Lung nodules are generated based on the growth of small and round- or oval-shaped cells in the lung, which are either cancerous or non-cancerous. Accurate segmentation of these nodules is crucial for early detection and diagnosis of lung cancer. However, lung nodules can have various shapes, sizes, and densities, making their accurate segmentation a difficult task. Moreover, they can be easily confused with other structures in the lung, including blood vessels and airways, further complicating the segmentation process. To address this challenge, this paper proposes a novel multi-crop convolutional neural network (multi-crop CNN) model that utilizes different sized cropped regions of CT scan images for accurate segmentation of lung nodules. The model consists of three modules, namely the feature representation module, boundary refinement module, and segmentation module. The feature representation module captures features from the lung CT scan image using cropped regions of different sizes, while the boundary refinement module combines the boundary maps and feature maps to generate a final feature map for the segmentation process. The segmentation module produces a high-resolution segmentation map that shows improved accuracy in segmenting cancerous lung nodules. The proposed multi-crop CNN model is evaluated on two segmentation datasets namely LUNA 16 and LIDC-IDRI with an accuracy of 98.3% and 98.5%, respectively. The performances are measured in terms of accuracy, recall, precision, dice coefficient, specificity, AUC/ROC, Hausdorff distance, Jaccard index, and average Hausdorff. Overall, the proposed multi-crop CNN model demonstrates the potential to enhance the lung nodule segmentation accuracy, which could lead to earlier detection and diagnosis of lung cancer and ultimately reduce mortality rates associated with the disease.
肺结节是基于肺部圆形或椭圆形细胞的生长而产生的,这些细胞可能是癌性的,也可能是非癌性的。准确地对这些结节进行分割对于早期发现和诊断肺癌至关重要。然而,肺结节的形状、大小和密度各不相同,因此准确地对其进行分割是一项艰巨的任务。此外,它们很容易与肺部的其他结构混淆,包括血管和气道,这进一步增加了分割过程的复杂性。为了解决这个挑战,本文提出了一种新的多裁剪卷积神经网络(multi-crop CNN)模型,该模型利用 CT 扫描图像的不同大小裁剪区域来准确地分割肺结节。
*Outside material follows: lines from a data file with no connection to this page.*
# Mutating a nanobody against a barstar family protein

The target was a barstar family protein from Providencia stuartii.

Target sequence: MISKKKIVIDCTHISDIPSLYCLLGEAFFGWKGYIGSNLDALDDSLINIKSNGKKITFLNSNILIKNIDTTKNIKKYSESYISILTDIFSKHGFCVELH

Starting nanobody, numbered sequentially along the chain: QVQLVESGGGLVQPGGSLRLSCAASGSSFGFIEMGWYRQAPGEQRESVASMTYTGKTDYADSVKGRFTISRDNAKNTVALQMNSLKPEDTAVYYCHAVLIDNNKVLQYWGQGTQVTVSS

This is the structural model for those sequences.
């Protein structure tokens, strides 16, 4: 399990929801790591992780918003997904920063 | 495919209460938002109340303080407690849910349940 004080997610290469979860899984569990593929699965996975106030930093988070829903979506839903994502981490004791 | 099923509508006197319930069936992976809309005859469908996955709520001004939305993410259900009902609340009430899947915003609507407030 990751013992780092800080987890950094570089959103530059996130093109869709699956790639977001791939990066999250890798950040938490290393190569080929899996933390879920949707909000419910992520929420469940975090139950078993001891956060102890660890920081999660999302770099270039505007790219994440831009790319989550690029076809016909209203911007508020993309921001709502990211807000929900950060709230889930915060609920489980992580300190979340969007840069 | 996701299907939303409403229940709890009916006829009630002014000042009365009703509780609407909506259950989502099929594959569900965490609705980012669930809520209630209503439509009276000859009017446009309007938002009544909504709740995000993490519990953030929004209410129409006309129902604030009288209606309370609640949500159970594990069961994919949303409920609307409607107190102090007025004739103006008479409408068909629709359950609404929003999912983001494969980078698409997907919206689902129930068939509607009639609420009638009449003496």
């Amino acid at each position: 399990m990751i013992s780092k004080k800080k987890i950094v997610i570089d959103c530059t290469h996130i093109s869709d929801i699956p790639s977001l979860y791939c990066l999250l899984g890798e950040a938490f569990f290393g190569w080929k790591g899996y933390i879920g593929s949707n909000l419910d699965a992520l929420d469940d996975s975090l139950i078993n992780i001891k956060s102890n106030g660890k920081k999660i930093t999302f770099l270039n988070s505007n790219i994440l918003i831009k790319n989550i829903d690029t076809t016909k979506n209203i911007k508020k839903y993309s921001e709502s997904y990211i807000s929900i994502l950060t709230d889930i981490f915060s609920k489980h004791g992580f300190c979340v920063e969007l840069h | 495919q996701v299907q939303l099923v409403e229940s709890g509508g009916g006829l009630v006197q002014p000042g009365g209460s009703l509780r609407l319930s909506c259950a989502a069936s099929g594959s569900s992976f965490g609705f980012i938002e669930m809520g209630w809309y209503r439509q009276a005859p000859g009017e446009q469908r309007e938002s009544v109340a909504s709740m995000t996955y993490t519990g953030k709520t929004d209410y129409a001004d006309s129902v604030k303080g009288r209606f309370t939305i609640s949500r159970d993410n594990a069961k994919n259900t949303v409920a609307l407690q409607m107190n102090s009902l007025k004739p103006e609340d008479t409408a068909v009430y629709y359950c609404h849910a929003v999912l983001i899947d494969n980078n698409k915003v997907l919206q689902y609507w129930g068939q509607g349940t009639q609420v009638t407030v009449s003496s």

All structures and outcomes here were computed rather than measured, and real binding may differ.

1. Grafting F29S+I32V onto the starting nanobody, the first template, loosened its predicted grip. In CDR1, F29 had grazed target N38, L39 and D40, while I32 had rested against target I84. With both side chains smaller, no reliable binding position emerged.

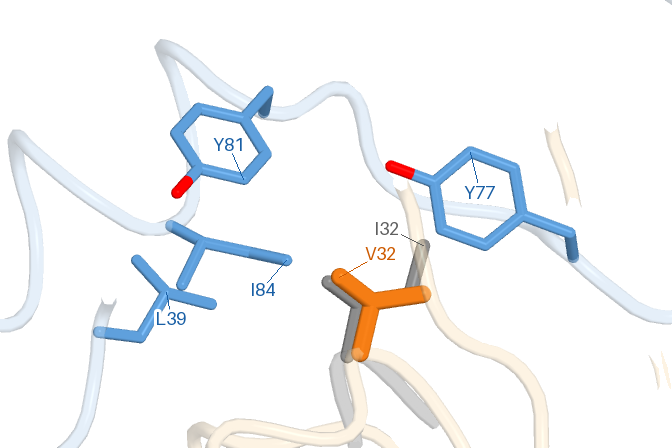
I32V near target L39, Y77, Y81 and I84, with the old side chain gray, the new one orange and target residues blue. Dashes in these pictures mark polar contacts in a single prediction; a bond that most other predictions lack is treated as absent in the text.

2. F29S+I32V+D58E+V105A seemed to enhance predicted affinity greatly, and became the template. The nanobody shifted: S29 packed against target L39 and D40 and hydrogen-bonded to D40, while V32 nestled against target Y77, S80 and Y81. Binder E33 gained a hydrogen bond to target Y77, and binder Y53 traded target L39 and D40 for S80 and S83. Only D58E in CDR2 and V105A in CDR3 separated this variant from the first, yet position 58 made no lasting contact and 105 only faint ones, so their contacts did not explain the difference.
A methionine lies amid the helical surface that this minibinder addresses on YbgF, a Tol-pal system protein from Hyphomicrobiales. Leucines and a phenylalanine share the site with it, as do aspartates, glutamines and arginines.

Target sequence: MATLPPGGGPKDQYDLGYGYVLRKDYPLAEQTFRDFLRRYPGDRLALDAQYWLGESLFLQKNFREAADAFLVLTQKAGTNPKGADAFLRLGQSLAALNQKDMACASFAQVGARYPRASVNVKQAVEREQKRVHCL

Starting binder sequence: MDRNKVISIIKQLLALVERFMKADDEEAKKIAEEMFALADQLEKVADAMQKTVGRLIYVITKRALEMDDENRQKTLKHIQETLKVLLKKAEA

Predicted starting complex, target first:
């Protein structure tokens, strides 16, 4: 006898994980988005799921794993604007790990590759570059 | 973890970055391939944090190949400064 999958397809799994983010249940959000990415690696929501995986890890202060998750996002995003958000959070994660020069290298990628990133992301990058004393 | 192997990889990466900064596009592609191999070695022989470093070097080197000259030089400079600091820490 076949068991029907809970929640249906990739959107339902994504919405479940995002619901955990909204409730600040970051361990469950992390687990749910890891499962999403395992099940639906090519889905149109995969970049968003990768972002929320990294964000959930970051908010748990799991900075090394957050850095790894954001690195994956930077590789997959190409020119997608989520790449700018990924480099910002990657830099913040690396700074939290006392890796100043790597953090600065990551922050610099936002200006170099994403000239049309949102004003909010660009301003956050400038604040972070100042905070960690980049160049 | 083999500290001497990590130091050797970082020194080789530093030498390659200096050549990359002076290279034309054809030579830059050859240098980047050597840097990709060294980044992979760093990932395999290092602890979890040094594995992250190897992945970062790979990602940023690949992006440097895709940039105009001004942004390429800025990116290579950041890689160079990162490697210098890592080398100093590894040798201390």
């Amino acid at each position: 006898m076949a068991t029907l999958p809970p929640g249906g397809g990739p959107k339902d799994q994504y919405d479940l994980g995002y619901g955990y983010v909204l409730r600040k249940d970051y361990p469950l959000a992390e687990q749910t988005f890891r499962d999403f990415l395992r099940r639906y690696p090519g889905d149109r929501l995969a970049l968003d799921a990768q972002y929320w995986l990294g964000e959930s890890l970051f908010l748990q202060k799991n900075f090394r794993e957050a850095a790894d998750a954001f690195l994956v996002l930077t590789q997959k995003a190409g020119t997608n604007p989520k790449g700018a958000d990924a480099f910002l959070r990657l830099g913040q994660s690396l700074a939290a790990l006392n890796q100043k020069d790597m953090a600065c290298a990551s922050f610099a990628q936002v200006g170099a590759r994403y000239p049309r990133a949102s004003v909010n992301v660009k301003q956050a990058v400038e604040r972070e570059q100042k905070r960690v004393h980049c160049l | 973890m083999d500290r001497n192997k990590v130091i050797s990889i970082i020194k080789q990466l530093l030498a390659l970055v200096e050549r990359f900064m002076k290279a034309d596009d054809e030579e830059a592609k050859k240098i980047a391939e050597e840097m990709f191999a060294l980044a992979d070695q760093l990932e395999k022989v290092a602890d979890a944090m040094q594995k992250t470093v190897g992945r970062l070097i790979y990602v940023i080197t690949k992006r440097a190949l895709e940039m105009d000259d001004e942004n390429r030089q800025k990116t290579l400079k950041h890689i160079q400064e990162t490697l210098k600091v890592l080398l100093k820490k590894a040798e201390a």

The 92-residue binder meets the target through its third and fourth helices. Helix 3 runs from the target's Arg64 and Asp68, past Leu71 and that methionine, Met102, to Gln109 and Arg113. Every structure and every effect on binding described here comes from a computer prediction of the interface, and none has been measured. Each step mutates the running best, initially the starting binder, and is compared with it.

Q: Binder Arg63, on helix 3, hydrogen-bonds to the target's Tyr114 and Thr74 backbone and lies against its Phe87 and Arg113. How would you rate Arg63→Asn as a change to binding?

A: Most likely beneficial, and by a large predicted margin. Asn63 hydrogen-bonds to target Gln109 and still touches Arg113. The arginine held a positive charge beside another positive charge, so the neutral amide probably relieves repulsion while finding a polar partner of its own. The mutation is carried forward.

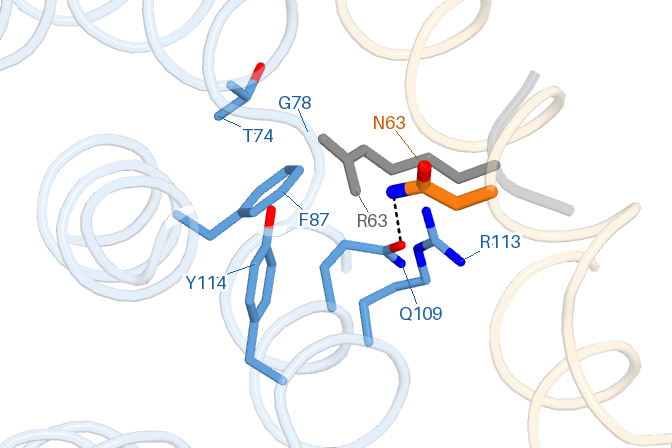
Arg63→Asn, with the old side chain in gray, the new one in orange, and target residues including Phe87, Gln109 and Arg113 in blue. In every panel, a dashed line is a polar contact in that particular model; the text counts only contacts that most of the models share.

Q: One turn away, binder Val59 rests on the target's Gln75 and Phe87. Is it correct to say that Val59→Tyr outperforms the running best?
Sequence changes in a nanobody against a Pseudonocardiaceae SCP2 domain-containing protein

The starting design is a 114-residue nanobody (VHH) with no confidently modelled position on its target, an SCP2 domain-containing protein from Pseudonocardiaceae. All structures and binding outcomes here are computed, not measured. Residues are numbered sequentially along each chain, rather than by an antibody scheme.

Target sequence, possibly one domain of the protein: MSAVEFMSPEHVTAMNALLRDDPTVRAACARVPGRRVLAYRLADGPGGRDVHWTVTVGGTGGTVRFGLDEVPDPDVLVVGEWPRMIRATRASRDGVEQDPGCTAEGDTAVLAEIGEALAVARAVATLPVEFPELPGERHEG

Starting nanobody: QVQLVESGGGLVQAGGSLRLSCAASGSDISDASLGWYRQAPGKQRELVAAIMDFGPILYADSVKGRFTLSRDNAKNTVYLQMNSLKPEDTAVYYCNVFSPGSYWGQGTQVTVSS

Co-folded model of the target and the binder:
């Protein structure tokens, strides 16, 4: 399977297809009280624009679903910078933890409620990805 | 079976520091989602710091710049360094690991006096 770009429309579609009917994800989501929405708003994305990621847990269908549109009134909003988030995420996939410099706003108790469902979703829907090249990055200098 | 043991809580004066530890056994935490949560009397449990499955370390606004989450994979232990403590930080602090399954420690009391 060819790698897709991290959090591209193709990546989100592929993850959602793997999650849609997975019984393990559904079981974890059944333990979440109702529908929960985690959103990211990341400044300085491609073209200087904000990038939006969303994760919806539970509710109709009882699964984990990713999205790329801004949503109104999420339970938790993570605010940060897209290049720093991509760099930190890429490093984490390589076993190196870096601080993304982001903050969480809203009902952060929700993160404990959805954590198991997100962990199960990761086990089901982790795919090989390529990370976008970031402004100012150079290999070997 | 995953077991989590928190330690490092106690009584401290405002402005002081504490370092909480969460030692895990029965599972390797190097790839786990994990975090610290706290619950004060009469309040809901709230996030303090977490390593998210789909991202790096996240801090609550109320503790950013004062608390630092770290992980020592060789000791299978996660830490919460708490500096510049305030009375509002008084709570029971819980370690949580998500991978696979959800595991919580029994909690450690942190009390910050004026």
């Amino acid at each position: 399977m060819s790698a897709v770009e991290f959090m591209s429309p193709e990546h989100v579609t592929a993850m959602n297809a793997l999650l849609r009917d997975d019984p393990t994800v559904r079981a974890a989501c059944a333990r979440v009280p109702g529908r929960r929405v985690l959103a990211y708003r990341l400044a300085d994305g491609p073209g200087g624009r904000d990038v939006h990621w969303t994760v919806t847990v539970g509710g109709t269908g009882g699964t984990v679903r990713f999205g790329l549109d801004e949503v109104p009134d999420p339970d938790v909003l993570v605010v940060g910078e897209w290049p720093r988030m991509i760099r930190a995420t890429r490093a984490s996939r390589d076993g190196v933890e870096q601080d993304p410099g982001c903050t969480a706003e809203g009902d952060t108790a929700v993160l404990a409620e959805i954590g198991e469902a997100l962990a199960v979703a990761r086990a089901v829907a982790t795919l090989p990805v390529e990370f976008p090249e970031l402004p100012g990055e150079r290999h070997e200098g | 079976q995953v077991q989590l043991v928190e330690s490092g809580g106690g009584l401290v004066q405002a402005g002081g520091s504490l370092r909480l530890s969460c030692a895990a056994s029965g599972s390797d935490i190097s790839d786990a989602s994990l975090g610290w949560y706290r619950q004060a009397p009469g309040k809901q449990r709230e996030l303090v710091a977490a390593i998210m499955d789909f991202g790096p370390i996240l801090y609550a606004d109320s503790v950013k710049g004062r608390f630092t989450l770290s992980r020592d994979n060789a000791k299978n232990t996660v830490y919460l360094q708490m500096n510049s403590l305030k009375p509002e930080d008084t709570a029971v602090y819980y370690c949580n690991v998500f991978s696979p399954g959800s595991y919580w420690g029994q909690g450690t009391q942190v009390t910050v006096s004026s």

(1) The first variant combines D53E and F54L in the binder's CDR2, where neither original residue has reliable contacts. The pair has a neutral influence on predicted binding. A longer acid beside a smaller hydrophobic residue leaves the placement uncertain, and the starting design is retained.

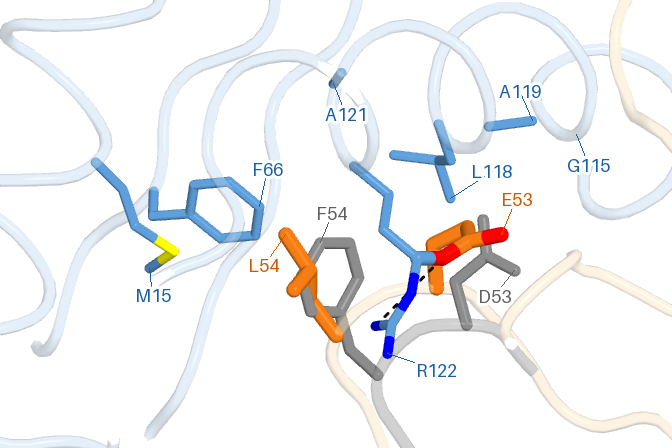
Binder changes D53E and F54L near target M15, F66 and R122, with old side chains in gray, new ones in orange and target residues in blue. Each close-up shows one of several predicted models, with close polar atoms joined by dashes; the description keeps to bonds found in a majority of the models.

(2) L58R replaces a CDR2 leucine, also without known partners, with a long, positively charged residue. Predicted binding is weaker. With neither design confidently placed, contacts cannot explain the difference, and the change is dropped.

该模型由三个模块组成,分别是特征表示模块、边界细化模块和分割模块。特征表示模块使用不同大小的裁剪区域从肺部 CT 扫描图像中提取特征,而边界细化模块则将边界图和特征图结合起来,为分割过程生成最终的特征图。分割模块生成高分辨率的分割图,提高了对癌性肺结节的分割准确性。该多裁剪 CNN 模型在两个分割数据集 LUNA16 和 LIDC-IDRI 上进行了评估,准确率分别为 98.3%和 98.5%。性能的衡量标准包括准确率、召回率、精度、Dice 系数、特异性、AUC/ROC、Hausdorff 距离、Jaccard 指数和平均 Hausdorff 距离。总体而言,该多裁剪 CNN 模型具有提高肺结节分割准确性的潜力,这可能有助于更早地发现和诊断肺癌,并最终降低与该疾病相关的死亡率。